EXERCISE DIRECTIONS
Whenever a line of the records below contains the word "nanobody", copy that line.

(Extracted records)
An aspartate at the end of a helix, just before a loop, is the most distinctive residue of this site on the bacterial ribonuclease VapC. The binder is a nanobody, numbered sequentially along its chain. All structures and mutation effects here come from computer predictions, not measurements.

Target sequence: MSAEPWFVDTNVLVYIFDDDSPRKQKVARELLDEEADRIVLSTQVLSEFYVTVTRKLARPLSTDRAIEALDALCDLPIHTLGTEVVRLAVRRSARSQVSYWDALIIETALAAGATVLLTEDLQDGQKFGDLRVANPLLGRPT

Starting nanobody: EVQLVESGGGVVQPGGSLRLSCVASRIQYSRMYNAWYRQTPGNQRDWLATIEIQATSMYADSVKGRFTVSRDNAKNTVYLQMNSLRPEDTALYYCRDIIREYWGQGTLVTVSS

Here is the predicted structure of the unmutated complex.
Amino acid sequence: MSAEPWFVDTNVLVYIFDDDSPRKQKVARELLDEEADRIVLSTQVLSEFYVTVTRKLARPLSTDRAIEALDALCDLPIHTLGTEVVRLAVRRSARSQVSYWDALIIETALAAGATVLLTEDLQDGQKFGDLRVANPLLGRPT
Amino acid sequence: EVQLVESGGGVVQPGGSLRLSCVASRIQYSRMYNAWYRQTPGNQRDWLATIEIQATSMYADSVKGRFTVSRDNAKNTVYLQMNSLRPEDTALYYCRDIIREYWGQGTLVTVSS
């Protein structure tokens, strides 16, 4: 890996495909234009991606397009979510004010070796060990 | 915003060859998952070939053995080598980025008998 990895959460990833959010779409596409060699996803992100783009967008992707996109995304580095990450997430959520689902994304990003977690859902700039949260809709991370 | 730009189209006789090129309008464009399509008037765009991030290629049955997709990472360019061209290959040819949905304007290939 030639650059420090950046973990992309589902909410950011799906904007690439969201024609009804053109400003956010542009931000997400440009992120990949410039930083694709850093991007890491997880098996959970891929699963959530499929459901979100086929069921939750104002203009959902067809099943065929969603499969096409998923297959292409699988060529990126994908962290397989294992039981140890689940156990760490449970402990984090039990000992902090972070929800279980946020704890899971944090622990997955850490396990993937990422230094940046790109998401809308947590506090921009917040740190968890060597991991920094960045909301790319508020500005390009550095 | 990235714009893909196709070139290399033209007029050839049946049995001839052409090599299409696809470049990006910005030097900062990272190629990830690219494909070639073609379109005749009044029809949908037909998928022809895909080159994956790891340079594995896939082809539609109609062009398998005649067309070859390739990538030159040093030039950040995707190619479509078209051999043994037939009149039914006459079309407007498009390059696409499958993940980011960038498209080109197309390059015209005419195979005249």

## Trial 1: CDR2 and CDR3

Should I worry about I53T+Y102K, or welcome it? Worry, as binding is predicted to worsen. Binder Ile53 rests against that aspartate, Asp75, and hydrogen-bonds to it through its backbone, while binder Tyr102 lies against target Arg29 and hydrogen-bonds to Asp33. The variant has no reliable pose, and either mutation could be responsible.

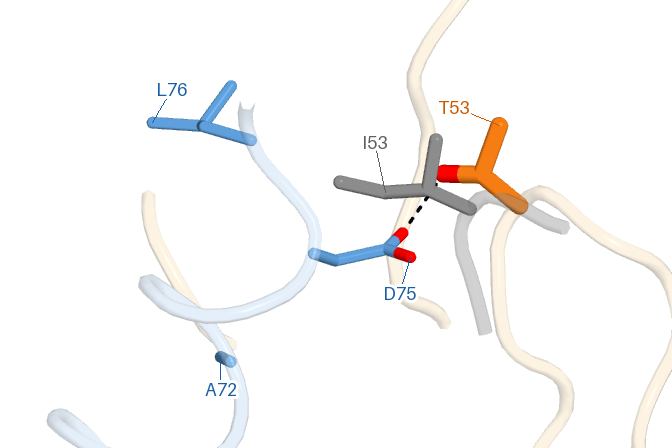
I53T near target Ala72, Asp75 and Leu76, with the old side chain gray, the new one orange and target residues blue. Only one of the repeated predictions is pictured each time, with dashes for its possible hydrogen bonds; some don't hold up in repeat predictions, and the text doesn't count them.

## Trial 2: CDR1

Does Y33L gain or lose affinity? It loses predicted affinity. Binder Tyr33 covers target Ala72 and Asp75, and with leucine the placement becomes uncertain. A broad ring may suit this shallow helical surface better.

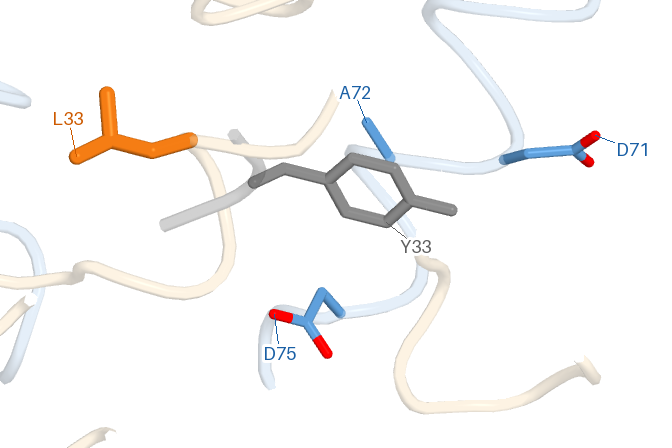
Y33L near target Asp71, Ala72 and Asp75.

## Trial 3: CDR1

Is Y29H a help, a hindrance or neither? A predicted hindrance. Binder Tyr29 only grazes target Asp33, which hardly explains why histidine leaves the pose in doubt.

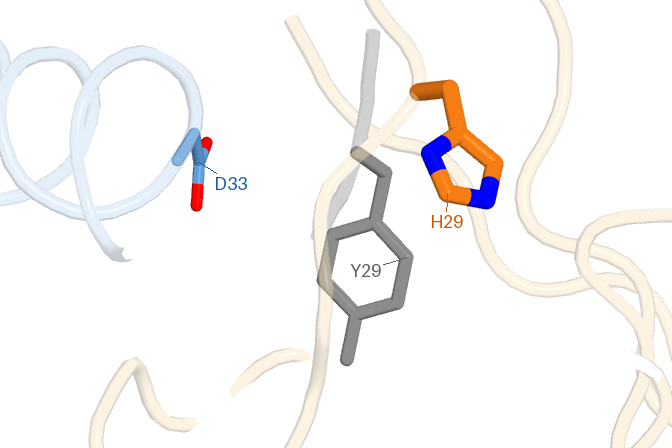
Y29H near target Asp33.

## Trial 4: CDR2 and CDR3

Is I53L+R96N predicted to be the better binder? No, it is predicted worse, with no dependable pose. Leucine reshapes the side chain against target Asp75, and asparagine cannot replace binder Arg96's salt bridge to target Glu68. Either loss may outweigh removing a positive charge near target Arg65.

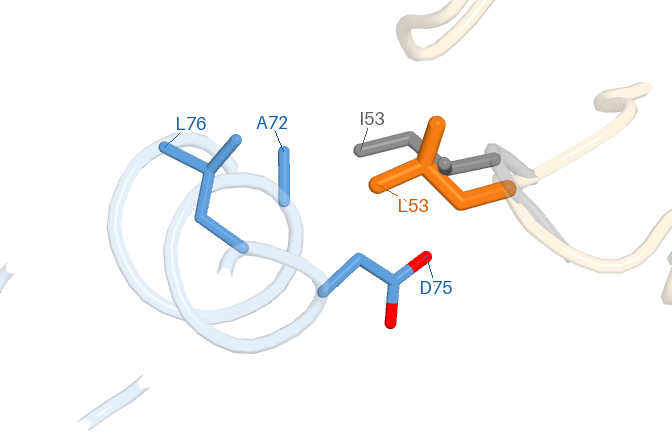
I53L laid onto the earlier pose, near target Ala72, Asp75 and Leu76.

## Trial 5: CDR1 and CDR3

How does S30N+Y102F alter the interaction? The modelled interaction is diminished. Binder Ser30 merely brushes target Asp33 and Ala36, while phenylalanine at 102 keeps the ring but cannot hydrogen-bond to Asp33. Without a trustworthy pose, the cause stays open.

EXPECTED ANSWER
An aspartate at the end of a helix, just before a loop, is the most distinctive residue of this site on the bacterial ribonuclease VapC. The binder is a nanobody, numbered sequentially along its chain. All structures and mutation effects here come from computer predictions, not measurements.
Starting nanobody: EVQLVESGGGVVQPGGSLRLSCVASRIQYSRMYNAWYRQTPGNQRDWLATIEIQATSMYADSVKGRFTVSRDNAKNTVYLQMNSLRPEDTALYYCRDIIREYWGQGTLVTVSS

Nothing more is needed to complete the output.